- [Problem statement]: Pictures excluded, output the lines of the data below between the one holding "V13R beside target D58, S59 and F60." and the one holding "Binder E56 hydrogen", inclusive, exactly as they stand.
═══ Records
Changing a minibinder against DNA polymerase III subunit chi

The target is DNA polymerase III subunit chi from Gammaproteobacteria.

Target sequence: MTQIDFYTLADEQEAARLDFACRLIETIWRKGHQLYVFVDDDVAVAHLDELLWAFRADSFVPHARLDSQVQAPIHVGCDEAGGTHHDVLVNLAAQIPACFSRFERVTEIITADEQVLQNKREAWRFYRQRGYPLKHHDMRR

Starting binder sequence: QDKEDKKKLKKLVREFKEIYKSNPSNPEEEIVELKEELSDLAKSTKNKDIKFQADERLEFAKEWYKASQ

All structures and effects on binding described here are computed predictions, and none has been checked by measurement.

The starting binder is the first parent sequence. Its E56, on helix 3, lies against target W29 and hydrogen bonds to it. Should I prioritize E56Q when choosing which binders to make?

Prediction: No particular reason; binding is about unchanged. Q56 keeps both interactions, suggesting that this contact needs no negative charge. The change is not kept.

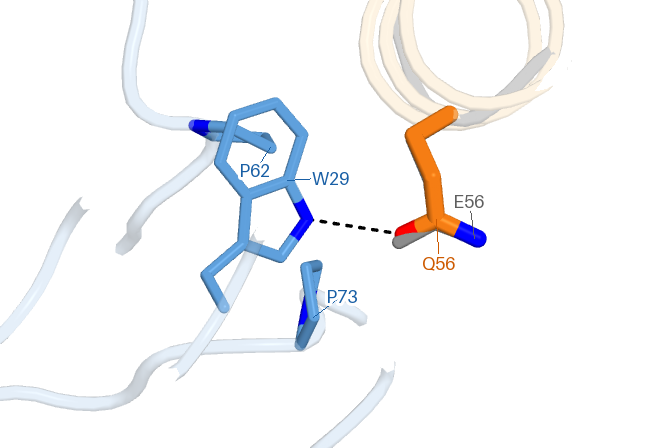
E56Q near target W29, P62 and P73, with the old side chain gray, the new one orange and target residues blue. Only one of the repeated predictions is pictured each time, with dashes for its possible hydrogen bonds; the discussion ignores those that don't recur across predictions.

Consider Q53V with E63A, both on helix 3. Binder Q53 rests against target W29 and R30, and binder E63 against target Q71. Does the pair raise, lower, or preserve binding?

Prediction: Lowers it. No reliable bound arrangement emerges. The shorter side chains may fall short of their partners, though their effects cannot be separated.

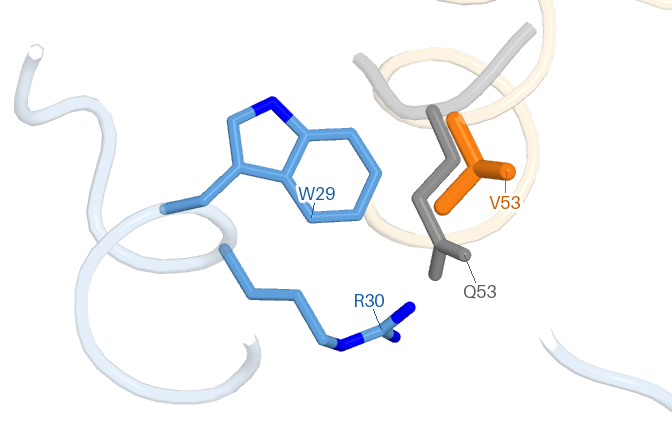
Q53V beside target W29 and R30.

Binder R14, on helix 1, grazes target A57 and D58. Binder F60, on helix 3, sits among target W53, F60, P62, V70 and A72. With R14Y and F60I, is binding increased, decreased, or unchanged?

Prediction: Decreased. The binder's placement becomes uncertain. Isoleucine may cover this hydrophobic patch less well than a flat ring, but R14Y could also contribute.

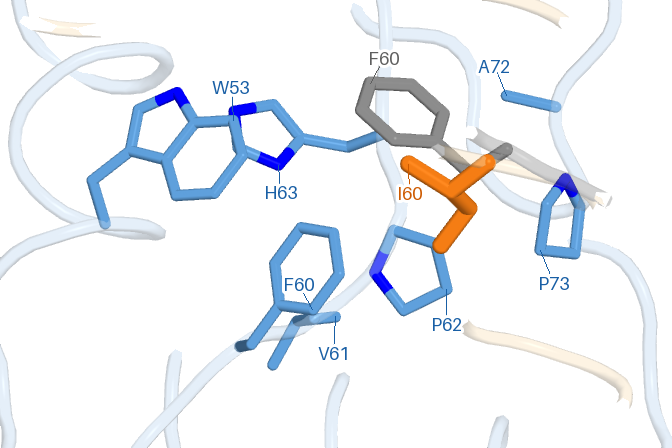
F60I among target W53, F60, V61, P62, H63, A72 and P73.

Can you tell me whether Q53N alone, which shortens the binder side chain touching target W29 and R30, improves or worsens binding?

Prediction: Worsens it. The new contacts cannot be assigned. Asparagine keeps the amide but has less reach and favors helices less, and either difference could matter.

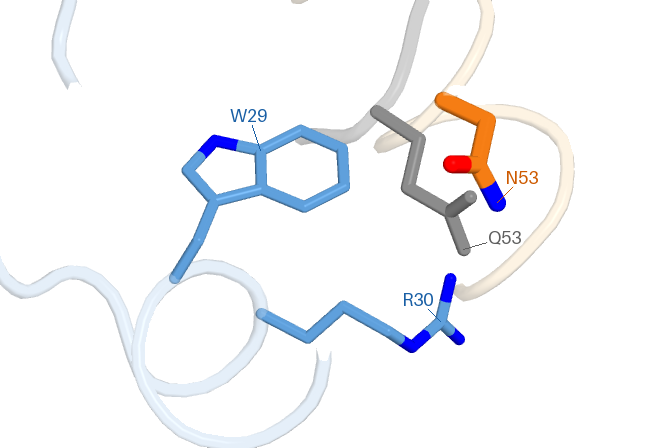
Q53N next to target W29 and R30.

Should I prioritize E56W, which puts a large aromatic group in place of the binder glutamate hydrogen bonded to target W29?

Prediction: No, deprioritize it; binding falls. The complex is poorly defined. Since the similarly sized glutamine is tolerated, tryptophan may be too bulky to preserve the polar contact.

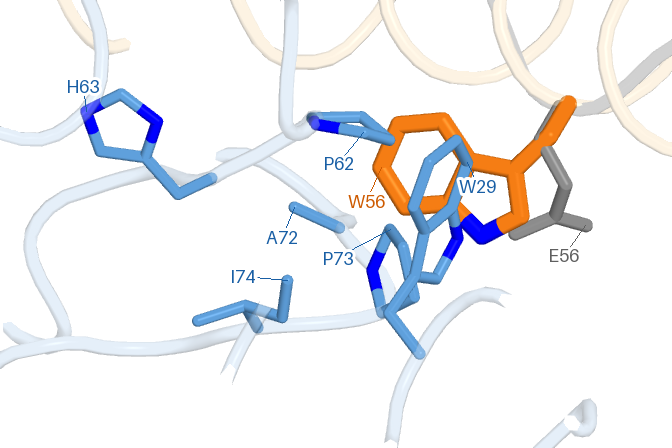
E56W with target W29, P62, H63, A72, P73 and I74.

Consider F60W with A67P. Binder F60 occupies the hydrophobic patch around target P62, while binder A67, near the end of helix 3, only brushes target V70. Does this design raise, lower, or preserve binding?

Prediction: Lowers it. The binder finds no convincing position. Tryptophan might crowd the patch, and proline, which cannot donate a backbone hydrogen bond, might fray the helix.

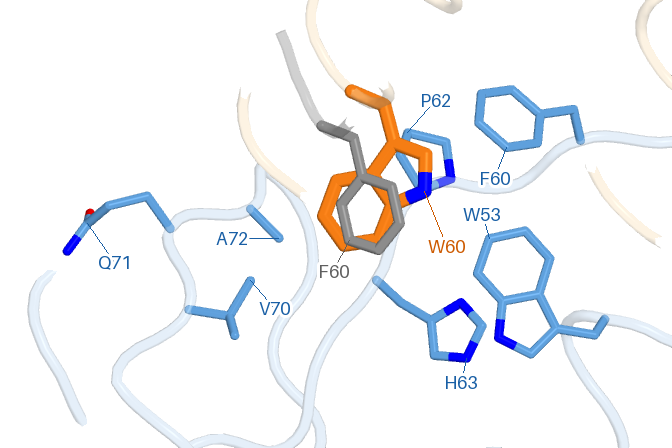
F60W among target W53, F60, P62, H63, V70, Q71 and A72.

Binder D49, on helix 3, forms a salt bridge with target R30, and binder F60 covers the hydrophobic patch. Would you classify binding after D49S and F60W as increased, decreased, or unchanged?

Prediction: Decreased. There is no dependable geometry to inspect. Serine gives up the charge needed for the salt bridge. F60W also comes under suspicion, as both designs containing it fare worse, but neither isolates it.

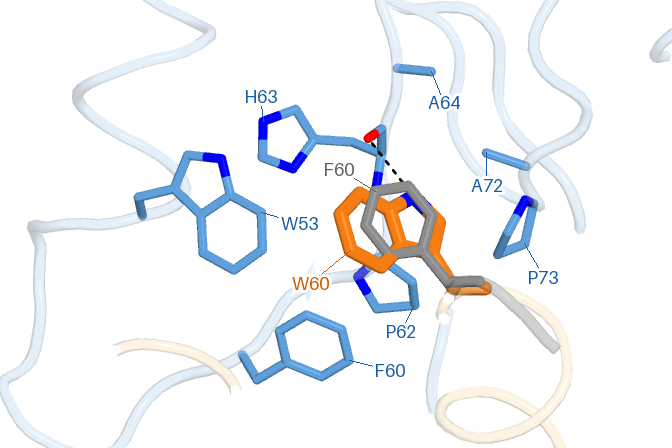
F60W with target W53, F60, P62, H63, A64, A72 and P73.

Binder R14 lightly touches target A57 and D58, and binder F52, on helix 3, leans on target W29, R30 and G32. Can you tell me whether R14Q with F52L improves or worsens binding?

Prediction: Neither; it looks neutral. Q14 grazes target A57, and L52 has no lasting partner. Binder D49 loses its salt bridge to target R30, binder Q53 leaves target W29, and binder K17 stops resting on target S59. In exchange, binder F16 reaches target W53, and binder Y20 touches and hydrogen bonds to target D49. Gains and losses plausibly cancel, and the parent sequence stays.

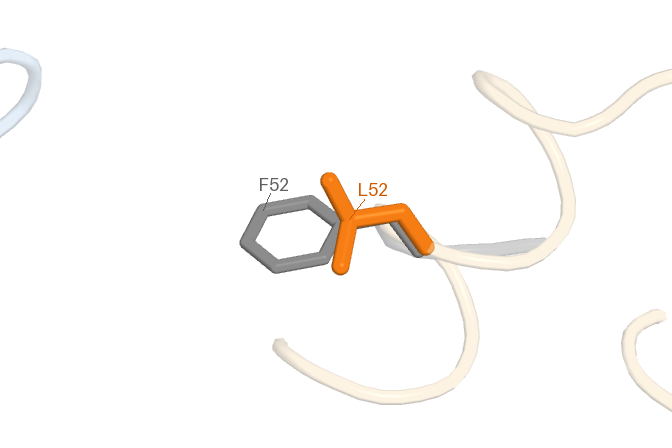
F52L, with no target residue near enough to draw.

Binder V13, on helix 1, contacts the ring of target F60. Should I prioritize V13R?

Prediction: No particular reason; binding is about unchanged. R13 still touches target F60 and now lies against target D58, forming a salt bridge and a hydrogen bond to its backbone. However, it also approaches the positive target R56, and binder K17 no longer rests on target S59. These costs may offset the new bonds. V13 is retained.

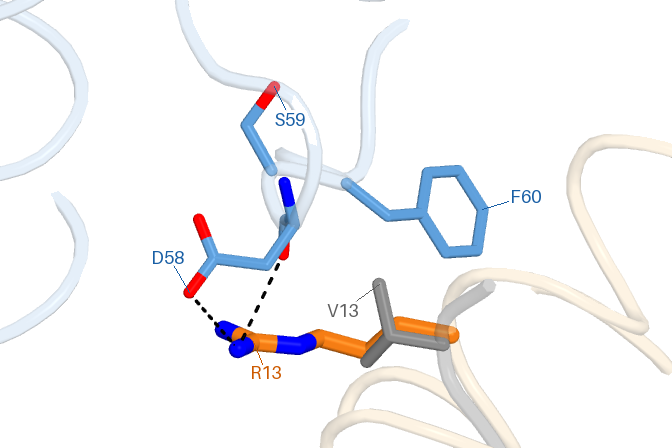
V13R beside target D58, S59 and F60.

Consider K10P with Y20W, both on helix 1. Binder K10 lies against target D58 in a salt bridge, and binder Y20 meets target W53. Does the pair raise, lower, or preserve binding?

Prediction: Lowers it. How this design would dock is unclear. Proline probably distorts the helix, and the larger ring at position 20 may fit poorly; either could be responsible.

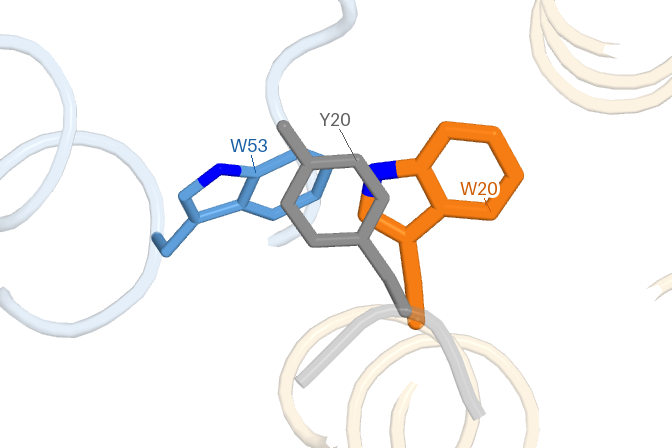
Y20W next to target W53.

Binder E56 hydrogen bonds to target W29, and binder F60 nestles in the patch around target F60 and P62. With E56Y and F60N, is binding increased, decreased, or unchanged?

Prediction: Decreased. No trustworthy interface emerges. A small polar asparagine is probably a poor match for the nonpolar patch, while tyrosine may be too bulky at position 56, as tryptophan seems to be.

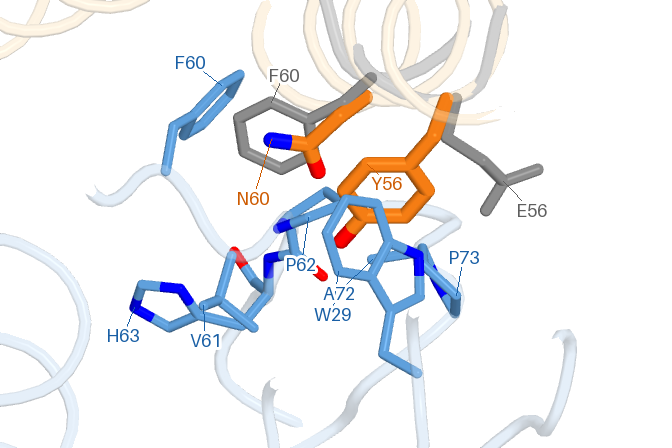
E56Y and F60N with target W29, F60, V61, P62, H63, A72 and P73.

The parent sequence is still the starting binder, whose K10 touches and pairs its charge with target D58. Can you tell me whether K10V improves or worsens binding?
══════
- [Exercise output]:
V13R beside target D58, S59 and F60.

Consider K10P with Y20W, both on helix 1. Binder K10 lies against target D58 in a salt bridge, and binder Y20 meets target W53. Does the pair raise, lower, or preserve binding?

Prediction: Lowers it. How this design would dock is unclear. Proline probably distorts the helix, and the larger ring at position 20 may fit poorly; either could be responsible.

Y20W next to target W53.

Binder E56 hydrogen bonds to target W29, and binder F60 nestles in the patch around target F60 and P62. With E56Y and F60N, is binding increased, decreased, or unchanged?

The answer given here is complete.